2. Volatility Flux Factor
The unique aspect of this indicator is the Flux Factor calculation. It compares short-term ATR (default 14 periods) against long-term ATR (default 100 periods) to determine the current volatility regime:
Flux Factor > 1.0 = Volatility Expansion (market is more volatile than usual)
Flux Factor < 1.0 = Volatility Compression (market is in a squeeze)
This ratio creates a dynamic multiplier that causes the bands to expand during high volatility periods and contract during consolidation phases.
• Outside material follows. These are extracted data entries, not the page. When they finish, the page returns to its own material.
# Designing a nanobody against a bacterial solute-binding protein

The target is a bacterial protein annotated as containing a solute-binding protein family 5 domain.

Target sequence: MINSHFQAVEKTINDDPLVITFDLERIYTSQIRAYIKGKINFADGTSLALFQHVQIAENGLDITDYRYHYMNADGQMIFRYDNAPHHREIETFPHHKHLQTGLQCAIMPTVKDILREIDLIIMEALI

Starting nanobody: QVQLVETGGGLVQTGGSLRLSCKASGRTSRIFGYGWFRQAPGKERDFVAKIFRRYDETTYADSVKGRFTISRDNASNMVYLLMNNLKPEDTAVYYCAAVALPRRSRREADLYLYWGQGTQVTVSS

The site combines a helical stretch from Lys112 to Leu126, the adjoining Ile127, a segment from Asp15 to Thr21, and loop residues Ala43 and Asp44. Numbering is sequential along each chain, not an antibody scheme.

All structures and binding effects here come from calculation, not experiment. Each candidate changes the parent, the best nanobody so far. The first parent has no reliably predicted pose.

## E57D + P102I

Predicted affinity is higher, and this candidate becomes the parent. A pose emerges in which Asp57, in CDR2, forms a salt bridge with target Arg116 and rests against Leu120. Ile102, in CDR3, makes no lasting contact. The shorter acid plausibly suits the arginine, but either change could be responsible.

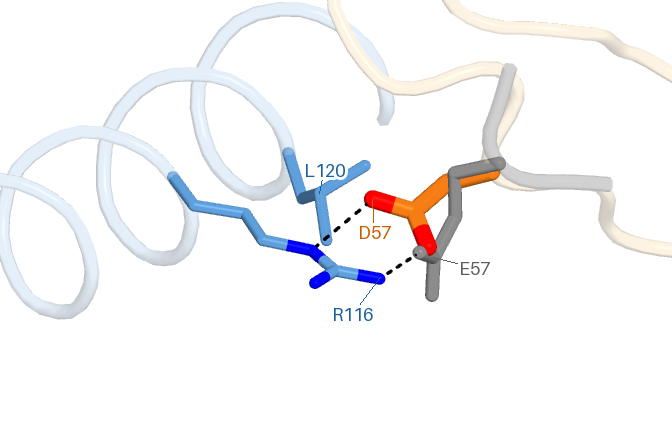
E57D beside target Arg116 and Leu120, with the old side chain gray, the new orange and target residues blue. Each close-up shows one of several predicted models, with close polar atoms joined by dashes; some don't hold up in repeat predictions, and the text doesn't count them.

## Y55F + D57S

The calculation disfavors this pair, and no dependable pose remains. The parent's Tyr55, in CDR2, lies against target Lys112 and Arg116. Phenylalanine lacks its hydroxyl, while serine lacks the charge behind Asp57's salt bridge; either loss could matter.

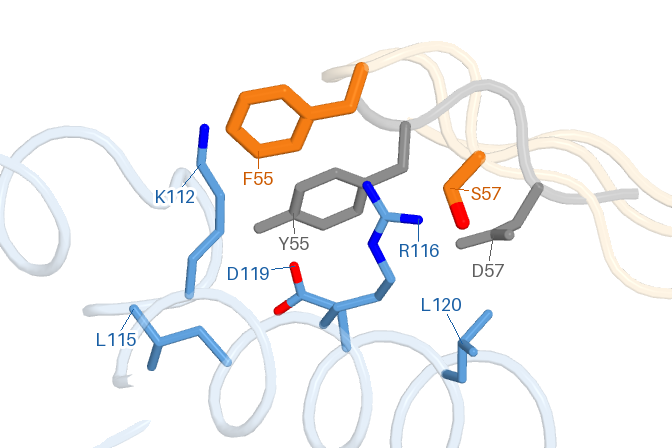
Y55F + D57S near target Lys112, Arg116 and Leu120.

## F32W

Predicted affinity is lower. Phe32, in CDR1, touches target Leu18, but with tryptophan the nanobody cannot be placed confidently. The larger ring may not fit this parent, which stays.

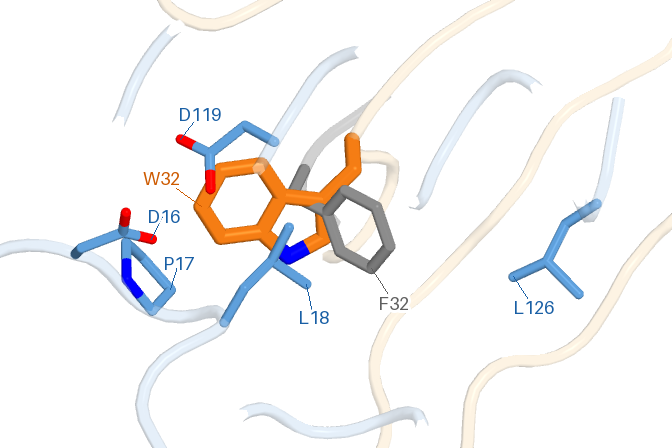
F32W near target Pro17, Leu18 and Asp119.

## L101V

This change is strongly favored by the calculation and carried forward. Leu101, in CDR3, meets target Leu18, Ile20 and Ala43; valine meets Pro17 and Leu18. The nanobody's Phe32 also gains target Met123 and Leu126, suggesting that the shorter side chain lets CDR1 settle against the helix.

3. Dynamic Band Calculation
The upper and lower bands are calculated as: Baseline ± (Short ATR × Multiplier × Flux Factor). This means the bands automatically widen when volatility increases and tighten during quiet market conditions, providing context-aware support and resistance levels.
Trading Ideas and Insights
Trend Following: Trade in the direction of the baseline color. Green baseline suggests looking for long opportunities; red baseline suggests short opportunities.
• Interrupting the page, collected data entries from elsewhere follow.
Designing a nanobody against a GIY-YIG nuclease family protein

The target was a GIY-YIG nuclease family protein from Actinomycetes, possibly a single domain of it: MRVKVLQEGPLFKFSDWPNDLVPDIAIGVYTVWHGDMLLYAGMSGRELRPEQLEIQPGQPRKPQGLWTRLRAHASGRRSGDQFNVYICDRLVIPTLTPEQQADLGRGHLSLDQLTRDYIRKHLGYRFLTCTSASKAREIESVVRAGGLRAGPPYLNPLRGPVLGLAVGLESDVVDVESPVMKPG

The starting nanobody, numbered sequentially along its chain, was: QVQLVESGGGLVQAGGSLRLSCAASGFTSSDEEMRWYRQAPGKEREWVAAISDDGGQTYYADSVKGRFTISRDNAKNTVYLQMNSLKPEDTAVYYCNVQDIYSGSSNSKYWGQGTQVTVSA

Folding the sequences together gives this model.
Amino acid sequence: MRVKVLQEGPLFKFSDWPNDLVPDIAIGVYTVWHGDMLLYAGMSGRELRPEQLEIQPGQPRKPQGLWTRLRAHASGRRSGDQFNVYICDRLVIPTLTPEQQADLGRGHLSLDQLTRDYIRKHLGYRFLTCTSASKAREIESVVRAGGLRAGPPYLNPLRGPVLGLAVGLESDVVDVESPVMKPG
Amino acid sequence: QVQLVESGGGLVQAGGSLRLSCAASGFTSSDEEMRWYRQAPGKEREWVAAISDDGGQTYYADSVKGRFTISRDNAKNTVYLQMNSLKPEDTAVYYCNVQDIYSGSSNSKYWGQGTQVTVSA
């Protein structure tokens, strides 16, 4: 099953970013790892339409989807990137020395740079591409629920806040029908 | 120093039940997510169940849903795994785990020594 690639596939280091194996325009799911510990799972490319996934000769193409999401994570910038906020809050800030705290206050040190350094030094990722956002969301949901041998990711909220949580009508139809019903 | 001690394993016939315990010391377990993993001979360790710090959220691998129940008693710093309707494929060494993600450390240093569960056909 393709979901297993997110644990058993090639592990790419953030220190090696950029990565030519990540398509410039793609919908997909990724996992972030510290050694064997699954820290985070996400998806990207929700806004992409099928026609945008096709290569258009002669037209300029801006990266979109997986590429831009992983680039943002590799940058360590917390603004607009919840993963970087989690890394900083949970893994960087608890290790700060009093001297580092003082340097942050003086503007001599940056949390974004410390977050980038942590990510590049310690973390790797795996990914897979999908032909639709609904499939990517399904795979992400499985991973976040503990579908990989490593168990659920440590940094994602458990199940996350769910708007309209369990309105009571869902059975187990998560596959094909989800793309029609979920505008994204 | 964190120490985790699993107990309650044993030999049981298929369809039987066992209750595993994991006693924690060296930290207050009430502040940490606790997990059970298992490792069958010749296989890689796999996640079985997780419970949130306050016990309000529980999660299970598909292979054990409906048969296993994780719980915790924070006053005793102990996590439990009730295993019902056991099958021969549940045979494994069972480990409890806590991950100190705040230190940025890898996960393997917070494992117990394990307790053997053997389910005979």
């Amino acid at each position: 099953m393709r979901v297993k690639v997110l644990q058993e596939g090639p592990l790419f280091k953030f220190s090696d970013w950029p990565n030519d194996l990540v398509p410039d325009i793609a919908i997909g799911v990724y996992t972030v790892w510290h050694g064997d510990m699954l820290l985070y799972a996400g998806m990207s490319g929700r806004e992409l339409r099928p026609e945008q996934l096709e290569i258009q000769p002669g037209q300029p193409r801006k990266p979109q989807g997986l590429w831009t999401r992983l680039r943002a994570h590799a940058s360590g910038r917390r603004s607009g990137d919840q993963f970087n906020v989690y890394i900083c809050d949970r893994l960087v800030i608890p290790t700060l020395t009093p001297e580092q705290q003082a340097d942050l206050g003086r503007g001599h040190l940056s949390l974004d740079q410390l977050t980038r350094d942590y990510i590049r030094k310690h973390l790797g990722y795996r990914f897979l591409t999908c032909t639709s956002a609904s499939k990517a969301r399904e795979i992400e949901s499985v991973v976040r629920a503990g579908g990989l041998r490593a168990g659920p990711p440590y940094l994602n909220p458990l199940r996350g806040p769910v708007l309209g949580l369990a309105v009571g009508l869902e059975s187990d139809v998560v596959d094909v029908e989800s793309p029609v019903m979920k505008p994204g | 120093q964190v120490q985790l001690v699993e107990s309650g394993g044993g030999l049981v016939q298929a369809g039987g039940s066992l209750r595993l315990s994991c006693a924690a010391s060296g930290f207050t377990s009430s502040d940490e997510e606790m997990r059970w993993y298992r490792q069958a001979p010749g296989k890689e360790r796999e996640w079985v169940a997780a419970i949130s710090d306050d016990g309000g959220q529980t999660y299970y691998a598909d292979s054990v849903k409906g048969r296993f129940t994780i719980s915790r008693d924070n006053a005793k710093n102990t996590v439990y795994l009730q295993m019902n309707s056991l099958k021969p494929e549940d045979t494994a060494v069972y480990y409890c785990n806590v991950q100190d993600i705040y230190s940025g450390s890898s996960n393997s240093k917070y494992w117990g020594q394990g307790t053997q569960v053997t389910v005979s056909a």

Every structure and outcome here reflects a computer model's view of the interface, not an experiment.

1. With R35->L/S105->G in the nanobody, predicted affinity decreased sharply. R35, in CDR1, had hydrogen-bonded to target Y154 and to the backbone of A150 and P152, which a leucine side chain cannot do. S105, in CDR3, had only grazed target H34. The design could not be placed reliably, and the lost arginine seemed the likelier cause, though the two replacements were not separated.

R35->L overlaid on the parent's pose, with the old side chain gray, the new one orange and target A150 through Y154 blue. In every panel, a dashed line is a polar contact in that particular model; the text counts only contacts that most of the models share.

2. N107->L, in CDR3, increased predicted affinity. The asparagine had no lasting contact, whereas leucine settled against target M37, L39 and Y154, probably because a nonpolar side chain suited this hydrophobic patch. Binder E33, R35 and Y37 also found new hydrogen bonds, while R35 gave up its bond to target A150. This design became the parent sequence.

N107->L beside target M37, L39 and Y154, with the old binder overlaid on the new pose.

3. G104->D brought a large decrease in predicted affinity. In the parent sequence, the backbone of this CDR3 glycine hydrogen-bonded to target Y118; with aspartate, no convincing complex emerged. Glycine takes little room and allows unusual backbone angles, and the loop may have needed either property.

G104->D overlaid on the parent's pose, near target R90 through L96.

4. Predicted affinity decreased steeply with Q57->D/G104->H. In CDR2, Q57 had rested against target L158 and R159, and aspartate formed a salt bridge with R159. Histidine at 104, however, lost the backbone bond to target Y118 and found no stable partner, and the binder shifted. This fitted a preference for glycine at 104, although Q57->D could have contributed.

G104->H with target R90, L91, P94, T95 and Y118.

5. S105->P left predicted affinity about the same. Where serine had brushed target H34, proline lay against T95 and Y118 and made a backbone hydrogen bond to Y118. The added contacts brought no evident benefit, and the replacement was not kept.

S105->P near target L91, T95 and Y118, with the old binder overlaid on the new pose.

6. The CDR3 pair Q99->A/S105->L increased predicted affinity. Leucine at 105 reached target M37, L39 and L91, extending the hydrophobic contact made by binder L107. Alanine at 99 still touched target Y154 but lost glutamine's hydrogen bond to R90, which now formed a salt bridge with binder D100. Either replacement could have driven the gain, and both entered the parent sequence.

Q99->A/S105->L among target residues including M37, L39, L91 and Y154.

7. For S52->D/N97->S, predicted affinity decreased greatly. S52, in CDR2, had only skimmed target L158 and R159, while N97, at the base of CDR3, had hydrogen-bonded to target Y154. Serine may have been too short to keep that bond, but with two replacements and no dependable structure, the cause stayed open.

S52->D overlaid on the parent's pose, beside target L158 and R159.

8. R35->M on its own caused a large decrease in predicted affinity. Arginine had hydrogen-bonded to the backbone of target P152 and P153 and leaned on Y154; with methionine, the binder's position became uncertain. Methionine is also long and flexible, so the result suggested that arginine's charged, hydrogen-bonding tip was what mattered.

Volatility Breakouts: The indicator plots "Flux" signals when price breaks above the upper band (bullish) or below the lower band (bearish) during volatility expansion phases. These signals indicate potential momentum continuation.
Mean Reversion: During compression phases (tight bands), prices often revert to the baseline. Consider taking profits near the bands and re-entering near the baseline.
Squeeze Detection: When bands are unusually tight (Flux Factor < 1), the market is coiling for a potential explosive move. Prepare for breakout trades.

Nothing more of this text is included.